Work request
Count the lines below that contain the word "complex", and reply with only that number.

Items from a dataset
_ _ _

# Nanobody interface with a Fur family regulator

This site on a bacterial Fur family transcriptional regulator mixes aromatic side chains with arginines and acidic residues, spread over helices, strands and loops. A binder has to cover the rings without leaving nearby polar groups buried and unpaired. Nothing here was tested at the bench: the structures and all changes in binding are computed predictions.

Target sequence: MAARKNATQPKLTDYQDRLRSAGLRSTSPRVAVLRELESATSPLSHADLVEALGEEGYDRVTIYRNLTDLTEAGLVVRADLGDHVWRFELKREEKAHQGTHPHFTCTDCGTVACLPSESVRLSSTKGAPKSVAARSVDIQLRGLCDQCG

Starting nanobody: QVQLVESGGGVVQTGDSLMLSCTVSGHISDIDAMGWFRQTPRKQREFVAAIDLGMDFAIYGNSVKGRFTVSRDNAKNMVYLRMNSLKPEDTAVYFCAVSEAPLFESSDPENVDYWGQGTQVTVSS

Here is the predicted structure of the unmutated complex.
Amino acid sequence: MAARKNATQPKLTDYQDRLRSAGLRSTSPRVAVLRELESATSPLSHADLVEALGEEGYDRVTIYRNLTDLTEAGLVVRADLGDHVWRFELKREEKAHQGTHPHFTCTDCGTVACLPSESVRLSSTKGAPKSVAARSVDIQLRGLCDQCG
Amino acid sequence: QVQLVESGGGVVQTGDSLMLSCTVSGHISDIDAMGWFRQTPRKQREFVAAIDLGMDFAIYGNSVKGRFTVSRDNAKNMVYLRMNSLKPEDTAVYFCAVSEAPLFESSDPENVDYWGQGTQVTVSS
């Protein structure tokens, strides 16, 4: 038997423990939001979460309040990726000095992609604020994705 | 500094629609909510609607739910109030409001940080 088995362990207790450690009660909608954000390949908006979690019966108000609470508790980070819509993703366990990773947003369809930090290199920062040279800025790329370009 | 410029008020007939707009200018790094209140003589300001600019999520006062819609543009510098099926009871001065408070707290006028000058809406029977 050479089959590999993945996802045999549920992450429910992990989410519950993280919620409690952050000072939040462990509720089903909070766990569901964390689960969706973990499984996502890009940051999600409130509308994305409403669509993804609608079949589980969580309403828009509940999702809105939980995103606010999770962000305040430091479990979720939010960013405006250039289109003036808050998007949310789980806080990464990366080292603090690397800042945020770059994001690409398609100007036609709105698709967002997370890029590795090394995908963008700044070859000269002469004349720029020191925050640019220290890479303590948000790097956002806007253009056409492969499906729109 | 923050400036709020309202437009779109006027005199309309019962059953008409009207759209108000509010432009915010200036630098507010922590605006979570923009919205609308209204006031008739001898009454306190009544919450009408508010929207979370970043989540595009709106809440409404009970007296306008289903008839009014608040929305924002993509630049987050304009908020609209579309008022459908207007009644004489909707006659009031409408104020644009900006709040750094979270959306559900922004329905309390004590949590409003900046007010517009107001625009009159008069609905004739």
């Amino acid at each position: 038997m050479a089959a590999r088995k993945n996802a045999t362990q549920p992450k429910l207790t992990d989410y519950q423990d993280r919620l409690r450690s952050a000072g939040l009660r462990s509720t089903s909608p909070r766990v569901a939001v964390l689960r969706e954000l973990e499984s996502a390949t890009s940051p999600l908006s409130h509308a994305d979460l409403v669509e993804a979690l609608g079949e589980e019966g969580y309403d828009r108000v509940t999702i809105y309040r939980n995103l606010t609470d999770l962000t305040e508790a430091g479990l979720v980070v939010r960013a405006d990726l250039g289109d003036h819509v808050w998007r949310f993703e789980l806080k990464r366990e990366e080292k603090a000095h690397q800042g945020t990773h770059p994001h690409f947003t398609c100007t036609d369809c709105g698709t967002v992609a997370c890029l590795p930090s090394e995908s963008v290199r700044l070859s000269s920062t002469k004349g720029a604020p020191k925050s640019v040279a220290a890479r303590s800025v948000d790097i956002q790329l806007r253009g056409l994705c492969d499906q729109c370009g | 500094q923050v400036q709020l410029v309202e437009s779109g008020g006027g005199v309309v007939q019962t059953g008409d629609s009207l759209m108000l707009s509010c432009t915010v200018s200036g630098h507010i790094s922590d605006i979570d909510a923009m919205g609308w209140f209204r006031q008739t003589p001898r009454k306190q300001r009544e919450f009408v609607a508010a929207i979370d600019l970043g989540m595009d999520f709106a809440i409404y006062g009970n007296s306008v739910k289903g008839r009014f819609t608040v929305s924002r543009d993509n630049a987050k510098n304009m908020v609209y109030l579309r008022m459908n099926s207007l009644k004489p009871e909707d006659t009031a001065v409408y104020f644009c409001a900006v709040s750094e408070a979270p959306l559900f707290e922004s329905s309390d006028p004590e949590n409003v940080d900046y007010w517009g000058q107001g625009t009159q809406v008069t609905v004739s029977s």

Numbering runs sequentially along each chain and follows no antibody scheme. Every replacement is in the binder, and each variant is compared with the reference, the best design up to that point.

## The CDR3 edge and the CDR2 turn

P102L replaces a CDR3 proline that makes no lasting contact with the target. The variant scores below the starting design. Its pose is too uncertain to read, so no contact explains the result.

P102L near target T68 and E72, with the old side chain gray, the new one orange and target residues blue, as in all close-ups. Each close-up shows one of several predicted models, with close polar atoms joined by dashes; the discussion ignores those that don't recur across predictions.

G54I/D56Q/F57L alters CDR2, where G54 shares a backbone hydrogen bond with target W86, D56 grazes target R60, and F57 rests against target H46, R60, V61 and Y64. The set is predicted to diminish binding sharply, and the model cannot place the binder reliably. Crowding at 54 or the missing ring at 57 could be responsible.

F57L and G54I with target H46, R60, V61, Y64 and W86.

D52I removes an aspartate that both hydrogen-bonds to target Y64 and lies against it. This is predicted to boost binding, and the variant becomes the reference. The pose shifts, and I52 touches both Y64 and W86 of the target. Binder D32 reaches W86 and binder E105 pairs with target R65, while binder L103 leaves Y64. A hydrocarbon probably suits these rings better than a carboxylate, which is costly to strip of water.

_ _ _

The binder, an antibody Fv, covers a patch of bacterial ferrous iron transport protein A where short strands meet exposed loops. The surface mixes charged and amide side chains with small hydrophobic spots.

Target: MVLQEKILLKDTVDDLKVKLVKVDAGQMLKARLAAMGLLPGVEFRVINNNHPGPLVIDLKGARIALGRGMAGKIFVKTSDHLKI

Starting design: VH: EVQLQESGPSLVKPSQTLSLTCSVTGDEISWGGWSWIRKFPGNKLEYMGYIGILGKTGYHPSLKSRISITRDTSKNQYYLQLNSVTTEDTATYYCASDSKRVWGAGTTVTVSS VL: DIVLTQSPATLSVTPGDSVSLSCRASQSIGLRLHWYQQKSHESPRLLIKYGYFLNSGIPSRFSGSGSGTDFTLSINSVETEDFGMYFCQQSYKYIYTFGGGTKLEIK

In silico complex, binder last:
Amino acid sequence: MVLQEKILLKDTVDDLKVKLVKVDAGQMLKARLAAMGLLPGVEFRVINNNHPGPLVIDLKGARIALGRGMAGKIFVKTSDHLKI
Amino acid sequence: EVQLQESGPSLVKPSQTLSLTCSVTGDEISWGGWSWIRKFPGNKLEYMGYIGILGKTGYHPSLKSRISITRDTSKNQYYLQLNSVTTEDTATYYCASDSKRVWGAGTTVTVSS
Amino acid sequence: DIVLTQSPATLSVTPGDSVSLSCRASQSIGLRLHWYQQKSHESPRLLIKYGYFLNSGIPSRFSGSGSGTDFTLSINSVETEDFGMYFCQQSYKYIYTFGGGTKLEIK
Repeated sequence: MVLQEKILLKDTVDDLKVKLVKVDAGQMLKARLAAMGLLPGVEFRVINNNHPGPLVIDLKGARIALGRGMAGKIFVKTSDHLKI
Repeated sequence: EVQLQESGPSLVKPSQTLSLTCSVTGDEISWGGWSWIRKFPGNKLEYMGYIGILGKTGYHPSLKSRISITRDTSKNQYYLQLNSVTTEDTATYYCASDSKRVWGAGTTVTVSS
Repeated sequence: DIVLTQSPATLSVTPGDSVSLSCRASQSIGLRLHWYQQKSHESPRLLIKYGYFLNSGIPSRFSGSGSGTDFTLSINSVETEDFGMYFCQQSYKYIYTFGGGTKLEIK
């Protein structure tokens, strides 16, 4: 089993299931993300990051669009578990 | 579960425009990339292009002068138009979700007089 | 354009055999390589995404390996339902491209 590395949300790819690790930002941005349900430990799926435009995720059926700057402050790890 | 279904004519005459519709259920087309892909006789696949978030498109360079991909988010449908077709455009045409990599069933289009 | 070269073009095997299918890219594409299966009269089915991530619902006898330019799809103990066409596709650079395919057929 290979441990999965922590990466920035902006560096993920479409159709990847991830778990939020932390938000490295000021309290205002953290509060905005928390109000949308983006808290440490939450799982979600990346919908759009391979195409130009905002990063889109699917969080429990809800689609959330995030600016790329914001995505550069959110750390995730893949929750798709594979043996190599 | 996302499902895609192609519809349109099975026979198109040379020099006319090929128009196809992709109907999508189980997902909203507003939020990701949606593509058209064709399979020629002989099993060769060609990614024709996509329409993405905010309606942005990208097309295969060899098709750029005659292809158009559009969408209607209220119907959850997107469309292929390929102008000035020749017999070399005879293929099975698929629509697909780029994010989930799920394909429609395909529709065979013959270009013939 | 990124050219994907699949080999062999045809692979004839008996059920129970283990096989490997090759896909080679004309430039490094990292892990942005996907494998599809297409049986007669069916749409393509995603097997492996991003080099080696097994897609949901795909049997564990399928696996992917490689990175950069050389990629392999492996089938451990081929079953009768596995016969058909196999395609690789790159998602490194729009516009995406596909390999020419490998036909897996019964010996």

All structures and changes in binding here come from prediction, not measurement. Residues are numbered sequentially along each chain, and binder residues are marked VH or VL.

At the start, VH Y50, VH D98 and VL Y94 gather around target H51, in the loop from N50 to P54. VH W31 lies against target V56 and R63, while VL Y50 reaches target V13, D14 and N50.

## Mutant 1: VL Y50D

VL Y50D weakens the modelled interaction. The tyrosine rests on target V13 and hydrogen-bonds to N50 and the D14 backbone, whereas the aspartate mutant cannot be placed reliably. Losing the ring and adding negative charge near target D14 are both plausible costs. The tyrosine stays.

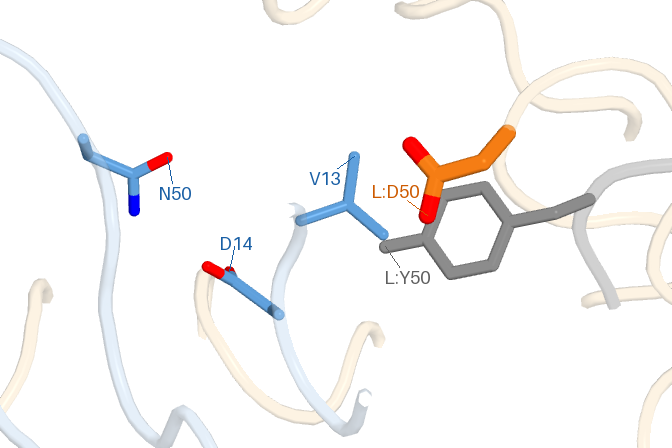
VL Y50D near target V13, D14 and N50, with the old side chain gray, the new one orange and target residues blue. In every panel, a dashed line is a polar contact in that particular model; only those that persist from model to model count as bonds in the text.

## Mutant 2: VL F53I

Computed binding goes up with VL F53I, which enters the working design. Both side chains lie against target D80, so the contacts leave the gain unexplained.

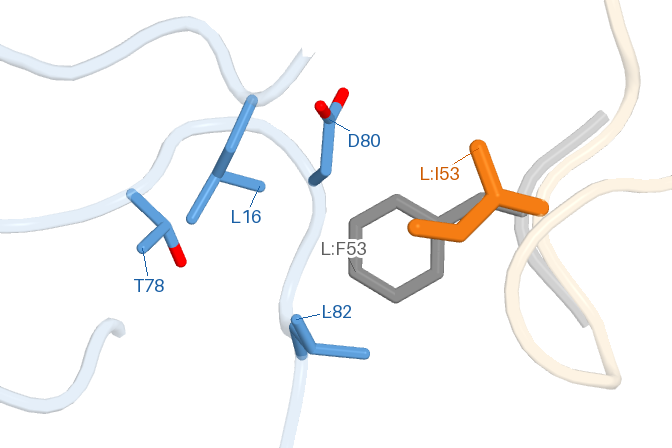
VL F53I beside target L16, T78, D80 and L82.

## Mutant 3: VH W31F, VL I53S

_ _ _

Answer space
2